To test the mean and median differences, we pooled the data across low (6–926 Hz) and high (1282 Hz to 16.7 kHz) frequencies and tested each group separately. Note that none of the results are critically dependent on the specific divisions between high and low frequencies. For amplitudes, we tested the significance of the mean differences with paired t tests between obstructed and unobstructed electrodes across frequencies and experiments, and we tested the significance of the median differences with signed rank tests.

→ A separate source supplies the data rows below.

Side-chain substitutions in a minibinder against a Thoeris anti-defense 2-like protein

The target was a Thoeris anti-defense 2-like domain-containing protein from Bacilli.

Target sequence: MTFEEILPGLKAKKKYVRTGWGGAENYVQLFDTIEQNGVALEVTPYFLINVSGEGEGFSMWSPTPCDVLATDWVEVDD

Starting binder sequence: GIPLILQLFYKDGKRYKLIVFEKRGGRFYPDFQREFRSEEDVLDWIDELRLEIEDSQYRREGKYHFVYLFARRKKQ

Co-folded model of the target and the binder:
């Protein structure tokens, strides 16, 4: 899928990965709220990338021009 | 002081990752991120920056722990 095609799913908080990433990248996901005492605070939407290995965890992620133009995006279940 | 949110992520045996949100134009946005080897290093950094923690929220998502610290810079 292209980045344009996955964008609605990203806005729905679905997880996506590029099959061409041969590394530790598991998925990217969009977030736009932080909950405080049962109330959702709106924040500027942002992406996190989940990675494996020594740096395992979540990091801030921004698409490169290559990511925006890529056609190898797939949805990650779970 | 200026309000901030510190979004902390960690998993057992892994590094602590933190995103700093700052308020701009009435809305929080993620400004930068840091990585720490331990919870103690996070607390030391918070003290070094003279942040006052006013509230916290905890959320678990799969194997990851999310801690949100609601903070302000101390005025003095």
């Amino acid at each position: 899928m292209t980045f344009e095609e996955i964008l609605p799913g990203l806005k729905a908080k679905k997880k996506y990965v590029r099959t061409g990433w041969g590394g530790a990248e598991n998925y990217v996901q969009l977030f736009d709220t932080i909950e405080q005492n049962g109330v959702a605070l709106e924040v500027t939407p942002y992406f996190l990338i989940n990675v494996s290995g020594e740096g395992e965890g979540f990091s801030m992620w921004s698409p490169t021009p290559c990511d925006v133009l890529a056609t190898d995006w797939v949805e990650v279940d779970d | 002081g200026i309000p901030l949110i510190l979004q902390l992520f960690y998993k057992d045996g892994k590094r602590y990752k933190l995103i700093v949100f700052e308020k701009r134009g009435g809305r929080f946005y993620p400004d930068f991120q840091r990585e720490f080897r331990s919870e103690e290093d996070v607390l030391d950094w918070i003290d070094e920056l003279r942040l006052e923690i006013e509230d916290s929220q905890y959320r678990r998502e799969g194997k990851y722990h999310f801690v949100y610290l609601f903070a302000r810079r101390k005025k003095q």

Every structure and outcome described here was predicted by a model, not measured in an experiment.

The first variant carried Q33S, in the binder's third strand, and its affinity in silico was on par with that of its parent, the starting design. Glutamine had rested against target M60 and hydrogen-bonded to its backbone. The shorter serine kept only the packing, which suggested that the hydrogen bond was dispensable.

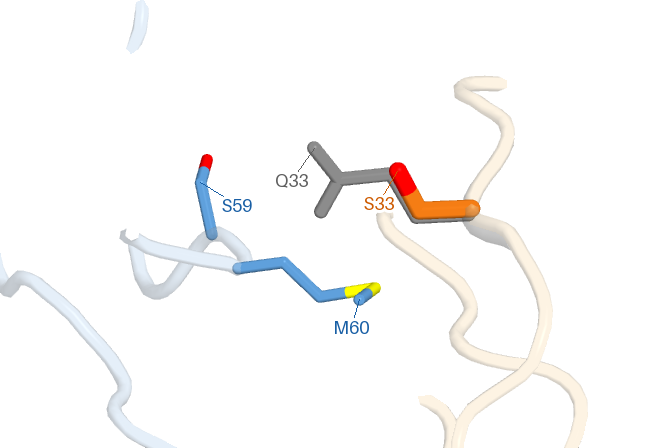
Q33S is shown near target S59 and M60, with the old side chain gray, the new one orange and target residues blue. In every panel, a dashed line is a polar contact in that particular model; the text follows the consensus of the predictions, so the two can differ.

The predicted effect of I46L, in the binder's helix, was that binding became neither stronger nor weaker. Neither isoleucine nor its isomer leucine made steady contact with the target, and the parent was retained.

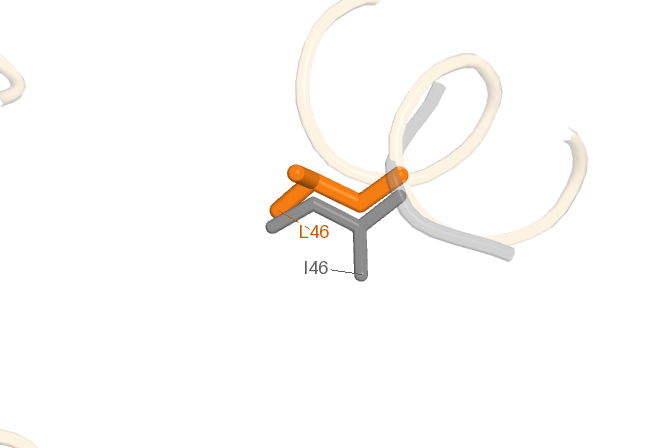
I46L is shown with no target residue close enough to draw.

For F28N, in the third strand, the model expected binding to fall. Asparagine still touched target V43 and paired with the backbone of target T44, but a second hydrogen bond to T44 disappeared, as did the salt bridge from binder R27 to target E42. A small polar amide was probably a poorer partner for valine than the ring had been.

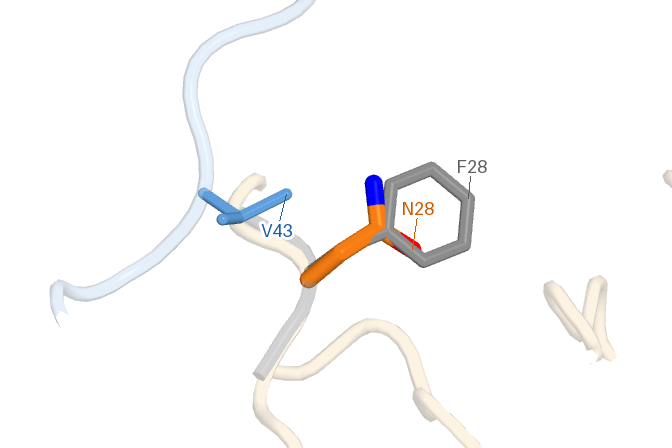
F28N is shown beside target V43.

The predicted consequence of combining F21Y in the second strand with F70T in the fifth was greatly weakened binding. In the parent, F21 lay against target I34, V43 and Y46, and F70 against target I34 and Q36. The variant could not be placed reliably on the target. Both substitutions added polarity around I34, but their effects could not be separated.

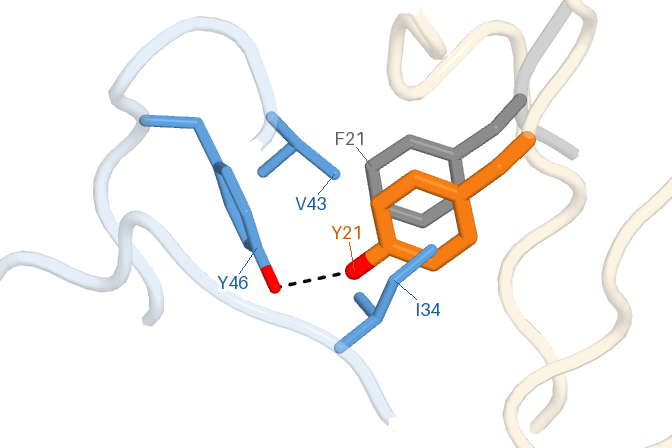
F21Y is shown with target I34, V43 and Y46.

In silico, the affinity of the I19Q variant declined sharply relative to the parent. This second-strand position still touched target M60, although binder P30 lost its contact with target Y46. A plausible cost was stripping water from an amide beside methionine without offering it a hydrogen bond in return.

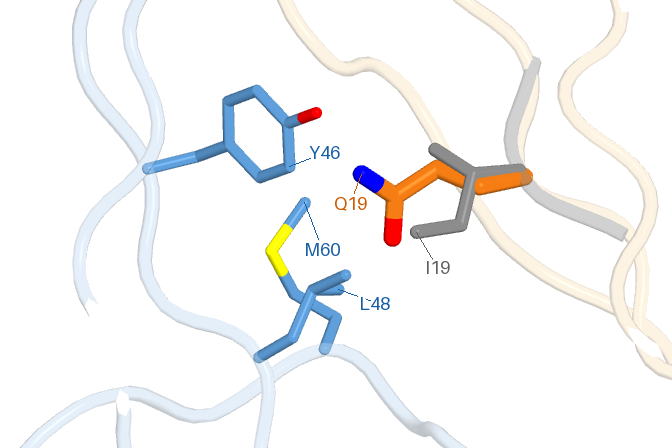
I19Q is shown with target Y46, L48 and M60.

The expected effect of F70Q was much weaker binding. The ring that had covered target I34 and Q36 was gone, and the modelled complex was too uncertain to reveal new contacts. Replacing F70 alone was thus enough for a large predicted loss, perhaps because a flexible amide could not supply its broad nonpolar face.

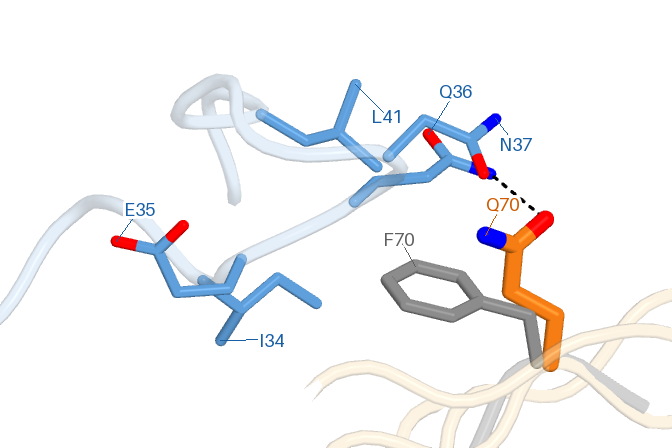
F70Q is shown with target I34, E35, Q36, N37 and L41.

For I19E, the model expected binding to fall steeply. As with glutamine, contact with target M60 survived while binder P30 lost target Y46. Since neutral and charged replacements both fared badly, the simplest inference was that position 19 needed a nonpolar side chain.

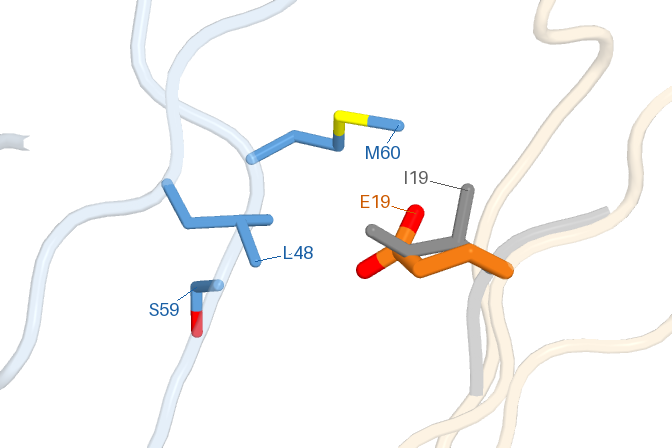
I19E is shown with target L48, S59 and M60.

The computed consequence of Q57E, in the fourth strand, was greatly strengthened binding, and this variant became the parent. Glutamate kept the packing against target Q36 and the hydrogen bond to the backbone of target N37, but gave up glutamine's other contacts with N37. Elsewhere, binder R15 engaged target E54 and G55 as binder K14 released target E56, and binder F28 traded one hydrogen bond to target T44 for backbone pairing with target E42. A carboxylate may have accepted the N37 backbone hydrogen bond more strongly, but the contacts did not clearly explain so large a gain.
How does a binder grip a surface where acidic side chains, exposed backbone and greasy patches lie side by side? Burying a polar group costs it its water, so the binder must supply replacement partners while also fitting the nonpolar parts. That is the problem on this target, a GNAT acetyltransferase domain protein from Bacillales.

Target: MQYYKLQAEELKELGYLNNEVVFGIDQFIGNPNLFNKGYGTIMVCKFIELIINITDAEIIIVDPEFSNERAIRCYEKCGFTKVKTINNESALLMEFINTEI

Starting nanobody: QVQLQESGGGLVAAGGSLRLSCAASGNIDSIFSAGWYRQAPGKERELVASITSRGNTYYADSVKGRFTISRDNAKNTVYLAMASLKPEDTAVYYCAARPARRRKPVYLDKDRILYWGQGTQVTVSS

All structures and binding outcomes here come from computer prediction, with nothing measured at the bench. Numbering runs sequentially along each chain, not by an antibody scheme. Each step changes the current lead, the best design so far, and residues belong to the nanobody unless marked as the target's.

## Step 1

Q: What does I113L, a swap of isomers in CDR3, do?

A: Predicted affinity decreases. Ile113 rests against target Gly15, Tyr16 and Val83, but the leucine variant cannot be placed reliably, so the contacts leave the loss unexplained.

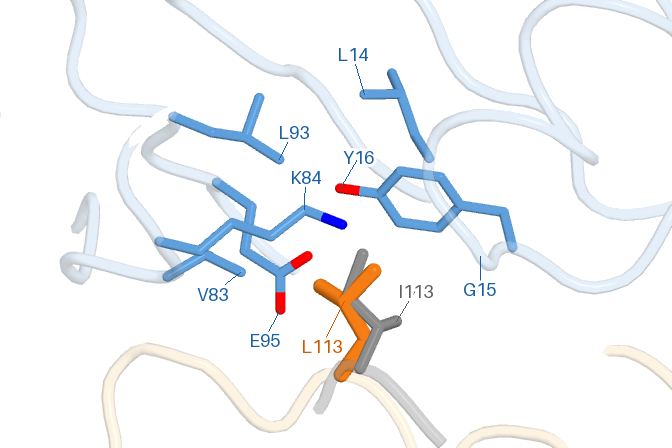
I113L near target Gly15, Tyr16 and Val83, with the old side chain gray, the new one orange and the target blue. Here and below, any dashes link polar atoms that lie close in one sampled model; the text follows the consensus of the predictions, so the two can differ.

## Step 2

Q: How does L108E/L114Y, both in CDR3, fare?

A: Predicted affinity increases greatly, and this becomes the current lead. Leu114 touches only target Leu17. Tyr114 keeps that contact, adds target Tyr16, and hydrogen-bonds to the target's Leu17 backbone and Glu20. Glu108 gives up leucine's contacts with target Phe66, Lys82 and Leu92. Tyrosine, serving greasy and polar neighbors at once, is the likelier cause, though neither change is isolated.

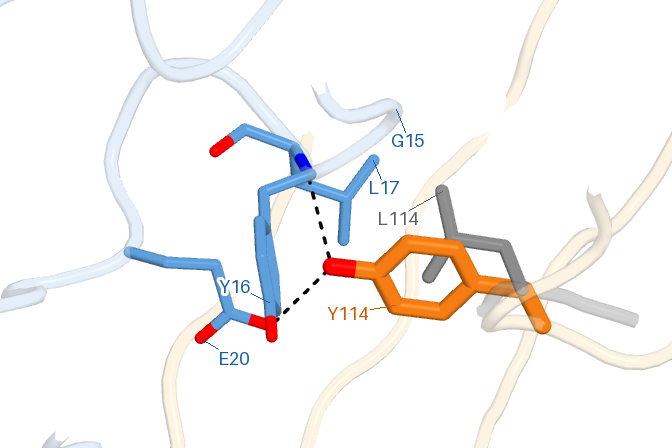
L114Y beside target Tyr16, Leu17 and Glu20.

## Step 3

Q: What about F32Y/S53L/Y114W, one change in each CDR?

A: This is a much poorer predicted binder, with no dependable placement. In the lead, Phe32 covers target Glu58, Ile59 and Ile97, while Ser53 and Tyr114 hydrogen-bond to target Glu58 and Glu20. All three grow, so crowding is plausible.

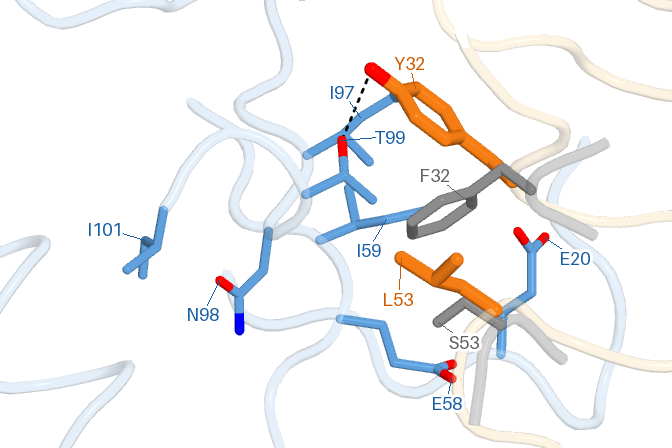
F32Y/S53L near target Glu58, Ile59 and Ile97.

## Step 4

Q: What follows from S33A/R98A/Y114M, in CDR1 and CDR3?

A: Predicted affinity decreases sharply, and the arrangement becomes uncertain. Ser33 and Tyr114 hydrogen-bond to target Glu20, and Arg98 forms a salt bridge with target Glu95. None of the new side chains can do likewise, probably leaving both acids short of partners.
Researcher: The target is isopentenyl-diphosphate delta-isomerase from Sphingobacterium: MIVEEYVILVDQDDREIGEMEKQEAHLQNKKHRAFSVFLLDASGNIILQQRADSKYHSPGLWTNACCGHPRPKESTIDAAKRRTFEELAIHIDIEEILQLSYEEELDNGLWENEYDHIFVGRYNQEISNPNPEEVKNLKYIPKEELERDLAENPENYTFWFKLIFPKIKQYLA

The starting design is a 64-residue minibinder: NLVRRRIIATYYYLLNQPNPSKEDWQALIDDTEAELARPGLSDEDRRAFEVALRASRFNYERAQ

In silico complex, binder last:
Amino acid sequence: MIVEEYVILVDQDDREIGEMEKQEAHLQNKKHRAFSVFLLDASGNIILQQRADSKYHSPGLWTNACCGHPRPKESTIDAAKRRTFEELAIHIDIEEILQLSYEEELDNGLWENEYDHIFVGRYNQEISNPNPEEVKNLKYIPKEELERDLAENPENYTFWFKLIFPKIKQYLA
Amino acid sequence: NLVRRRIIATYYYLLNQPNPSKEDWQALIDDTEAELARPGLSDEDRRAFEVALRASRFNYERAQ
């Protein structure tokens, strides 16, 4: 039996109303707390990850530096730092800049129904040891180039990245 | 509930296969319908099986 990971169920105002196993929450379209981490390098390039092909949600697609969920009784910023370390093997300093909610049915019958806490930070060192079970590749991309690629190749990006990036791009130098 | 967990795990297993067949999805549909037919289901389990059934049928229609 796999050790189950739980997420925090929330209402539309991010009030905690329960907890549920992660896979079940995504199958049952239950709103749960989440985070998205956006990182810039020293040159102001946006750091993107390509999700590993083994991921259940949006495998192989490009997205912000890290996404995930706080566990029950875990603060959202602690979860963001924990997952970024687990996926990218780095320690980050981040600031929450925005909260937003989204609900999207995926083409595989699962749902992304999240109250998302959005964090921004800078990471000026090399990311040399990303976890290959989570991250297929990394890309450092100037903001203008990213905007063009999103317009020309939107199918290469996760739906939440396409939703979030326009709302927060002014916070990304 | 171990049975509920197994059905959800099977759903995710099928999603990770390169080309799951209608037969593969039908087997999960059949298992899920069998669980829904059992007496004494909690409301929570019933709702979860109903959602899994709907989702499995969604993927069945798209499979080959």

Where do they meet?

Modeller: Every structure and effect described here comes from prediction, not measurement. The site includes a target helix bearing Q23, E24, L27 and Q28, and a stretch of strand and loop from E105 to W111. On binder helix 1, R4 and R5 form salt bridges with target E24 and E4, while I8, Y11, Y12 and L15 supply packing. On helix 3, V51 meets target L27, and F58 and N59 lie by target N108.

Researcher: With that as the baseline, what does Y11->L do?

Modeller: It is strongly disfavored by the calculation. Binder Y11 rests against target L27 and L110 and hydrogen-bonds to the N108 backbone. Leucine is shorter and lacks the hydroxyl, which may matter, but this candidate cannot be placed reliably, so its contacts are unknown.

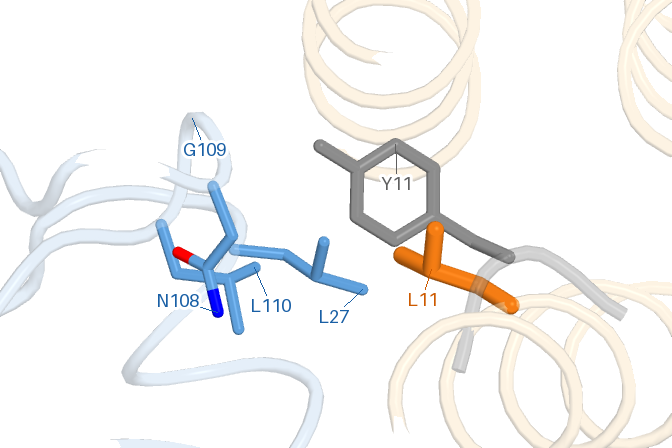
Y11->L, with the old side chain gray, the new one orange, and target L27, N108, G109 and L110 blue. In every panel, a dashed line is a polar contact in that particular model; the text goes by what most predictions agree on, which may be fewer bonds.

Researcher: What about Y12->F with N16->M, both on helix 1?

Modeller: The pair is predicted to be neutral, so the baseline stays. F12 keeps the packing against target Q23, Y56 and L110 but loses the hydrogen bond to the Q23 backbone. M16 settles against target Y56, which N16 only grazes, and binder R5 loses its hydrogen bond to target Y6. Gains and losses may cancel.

For phases, we tested the significance of mean differences following procedures described by Fisher (1993), and we tested the significance of median differences using code taken from the circular statistics toolbox in Matlab (Berens, 2009).

Image analysis.

The microscope images recorded during each session were analyzed offline to verify that the effects of the obstructions on the recorded signals correlated with the severity of the obstructions. The offline image scoring was done blindly, with the same experimenter scoring all of the sessions. Each extracellular electrode from each session received two scores from 0 to 9 reflecting the severity of the corresponding obstruction type along the extracellular path from the cell to the pipette tip. One score was given for the severity of axonal fiber bundle obstructions present, and one score was given for the severity of cell body obstructions present.

The within-experiment differences between the extracellular electrodes for the given obstruction type score was then correlated across sessions with the within-experiment normalized amplitude and phase differences between the electrodes (see Analyses, above). For the amplitudes, a nonparametric Spearman correlation was used. For the phases, a circular-linear correlation was performed, following procedures described by Fisher (1993, p. 161). There were 3 sessions for which the images could not be scored, and these were excluded from this analysis.

We also investigated other methods to score the images offline, including using a simple overall impression of the obstruction differences between the extracellular paths for each session, or by focusing on just the obstructions near the patched cell or near each extracellular pipette. All of these methods yielded similar results.